By DOREEN VILLANUEVA
I like working in the ER—you meet idiots there. Real idiots, living proof of Darwin’s Theory of Evolution by Natural Selection. Idiots die early. They come on Sundays, soaked in adrenaline. That is until they decided to squeeze behind a truck’s blind spot. I understand motorcycle riders because I was one. And then there was Jose.
He lay there, with limbs that would make Hannibal Lecter drool, scraped to the bone, crimson, squirting with a hint of rust. His elaborate riding gear did not fend off the injuries. His gauntlet’s plastic armor was embedded in his knuckles. Removing its retention straps would break his left wrist. The ballistic mesh jacket, fused with his flesh wounds, was the only thing that kept his skin intact. His body was bruised like a war hero yet his face was that of a mannequin, an angel. His brain, oh his brain, all rationality gone within a second’s thrill.

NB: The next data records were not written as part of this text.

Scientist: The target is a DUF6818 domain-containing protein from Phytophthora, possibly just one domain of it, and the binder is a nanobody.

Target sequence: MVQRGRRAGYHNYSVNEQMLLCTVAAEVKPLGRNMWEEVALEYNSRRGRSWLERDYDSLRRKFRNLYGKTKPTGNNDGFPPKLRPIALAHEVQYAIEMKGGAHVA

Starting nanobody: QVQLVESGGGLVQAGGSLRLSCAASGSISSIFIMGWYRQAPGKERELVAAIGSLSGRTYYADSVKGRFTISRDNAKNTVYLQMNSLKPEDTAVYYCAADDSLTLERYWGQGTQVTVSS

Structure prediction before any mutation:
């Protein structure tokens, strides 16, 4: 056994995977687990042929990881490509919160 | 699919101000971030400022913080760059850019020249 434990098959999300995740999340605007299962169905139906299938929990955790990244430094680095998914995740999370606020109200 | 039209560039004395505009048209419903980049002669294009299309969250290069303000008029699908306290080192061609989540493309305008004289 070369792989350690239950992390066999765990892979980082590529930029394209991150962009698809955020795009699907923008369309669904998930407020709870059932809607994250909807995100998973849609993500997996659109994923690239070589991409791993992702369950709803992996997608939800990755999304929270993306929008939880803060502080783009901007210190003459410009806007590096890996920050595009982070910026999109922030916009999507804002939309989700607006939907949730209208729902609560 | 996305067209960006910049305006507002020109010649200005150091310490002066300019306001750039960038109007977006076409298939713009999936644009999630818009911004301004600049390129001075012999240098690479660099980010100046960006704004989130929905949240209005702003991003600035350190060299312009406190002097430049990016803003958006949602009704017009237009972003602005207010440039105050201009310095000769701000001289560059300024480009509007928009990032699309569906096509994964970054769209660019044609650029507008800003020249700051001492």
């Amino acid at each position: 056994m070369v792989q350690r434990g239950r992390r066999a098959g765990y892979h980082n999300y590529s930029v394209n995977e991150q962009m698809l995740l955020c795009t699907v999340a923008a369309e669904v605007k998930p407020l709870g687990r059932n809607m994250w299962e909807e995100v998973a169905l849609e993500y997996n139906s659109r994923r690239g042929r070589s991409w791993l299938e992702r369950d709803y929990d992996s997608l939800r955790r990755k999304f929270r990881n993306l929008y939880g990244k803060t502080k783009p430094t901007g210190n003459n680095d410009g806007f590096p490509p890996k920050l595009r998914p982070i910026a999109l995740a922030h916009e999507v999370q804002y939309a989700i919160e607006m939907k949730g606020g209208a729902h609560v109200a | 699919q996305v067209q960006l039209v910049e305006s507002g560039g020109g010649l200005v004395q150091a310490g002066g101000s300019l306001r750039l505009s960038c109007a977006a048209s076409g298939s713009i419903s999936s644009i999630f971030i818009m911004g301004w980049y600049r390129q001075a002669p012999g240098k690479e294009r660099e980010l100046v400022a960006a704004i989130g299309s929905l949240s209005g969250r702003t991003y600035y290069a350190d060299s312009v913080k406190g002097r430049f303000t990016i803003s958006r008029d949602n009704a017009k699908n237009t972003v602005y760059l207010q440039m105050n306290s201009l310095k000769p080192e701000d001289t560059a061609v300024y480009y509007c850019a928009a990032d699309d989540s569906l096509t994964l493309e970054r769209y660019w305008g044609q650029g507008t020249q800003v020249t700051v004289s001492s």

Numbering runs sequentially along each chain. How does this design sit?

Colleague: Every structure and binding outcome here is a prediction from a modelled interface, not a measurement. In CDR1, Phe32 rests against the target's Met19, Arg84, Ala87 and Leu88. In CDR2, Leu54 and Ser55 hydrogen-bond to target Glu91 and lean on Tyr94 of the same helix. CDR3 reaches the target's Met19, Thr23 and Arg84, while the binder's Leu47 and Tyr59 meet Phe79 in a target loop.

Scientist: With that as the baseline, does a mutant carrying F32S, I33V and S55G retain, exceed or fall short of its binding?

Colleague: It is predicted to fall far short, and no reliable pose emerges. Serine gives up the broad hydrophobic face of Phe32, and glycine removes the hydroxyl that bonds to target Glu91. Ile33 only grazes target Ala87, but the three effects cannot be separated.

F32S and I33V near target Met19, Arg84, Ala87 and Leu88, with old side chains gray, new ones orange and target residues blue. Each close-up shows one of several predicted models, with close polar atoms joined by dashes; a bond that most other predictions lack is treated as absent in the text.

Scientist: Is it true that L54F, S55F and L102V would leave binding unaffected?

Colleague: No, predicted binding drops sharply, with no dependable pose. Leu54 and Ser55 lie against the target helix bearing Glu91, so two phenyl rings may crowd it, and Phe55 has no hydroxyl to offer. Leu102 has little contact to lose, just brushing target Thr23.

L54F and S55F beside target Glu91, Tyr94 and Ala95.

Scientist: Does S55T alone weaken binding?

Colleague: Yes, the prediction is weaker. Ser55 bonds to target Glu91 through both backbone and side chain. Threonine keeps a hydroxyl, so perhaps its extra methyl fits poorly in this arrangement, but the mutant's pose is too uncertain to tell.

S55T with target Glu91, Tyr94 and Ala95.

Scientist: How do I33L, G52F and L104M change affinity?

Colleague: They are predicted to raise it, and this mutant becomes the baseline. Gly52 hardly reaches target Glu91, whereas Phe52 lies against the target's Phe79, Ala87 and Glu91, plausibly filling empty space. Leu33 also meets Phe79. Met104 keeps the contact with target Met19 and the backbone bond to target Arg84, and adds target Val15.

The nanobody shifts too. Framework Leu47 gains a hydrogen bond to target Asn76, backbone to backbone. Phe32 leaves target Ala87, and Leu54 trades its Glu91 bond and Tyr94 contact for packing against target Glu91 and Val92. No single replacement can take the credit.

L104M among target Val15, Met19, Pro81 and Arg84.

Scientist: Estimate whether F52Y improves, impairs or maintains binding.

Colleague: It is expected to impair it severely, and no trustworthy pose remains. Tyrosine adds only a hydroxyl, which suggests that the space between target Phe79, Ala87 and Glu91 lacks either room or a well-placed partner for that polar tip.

He would call for Sarah every time he woke. The doctor asked me, the only female nurse he could find, to calm him. He didn’t just hold my hand as some patients would. He clung to my neck sobbing. He wasn’t wailing in pain. He was apologizing. Somewhere between the painkiller-induced deliriums, he kept trying to get up, but he couldn’t budge. Only his neck would slightly move. Sarah, he said again. Get him to the X-ray, the doctor said. Our hospital didn’t have enough gurneys to transfer him so I carried him across the corridor. He wept, terrified. His tears soaked my hospital scrubs.
I soothed him until Sarah appeared. I let her hold him. He quieted in her arms. She stroked his fine back, with each movement a tear. He rested on her round stomach where, sleeping inside, was his child, yet another one of those who would be born without a father.